## [What you need to do]
Figure out how many lines in the records below hold the string "nonpolar". That number alone is the answer.
......
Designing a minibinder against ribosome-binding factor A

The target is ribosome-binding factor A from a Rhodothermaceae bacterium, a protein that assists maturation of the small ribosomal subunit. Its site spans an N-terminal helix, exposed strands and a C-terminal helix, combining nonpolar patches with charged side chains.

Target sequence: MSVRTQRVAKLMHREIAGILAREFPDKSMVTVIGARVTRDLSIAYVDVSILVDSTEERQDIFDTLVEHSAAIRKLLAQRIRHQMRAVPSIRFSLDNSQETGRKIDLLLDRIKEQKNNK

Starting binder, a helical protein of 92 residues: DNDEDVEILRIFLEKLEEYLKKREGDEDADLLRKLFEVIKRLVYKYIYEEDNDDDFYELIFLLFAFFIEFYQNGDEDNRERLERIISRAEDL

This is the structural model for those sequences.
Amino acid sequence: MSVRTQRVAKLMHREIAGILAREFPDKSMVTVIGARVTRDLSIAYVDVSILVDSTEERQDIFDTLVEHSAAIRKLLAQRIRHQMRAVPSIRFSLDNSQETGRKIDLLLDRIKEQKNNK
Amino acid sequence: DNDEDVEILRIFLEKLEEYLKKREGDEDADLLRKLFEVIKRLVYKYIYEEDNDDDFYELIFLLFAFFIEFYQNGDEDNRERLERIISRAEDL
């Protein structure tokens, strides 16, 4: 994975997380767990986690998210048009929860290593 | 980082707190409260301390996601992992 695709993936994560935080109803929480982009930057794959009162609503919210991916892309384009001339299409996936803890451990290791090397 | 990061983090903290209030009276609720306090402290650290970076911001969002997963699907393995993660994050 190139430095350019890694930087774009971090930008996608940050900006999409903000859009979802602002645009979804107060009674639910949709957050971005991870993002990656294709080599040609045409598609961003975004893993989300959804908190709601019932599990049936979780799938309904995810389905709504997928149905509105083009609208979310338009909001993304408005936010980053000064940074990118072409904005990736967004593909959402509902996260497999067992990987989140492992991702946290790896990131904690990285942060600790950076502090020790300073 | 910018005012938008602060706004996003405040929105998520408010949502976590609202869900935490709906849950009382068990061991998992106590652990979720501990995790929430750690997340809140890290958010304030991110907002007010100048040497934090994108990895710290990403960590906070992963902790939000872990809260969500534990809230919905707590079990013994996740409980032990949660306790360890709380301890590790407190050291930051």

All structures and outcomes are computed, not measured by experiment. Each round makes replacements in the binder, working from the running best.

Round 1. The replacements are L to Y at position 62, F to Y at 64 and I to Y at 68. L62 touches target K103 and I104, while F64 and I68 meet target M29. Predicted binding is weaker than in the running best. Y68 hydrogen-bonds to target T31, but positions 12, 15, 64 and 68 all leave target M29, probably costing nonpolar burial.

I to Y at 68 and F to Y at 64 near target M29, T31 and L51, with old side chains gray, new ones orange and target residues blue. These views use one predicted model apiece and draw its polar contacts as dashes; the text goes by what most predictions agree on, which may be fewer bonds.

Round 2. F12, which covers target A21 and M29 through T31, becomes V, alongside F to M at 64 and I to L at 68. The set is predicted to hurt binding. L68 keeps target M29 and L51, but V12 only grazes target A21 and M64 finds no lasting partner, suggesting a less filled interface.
......
## [Result]
2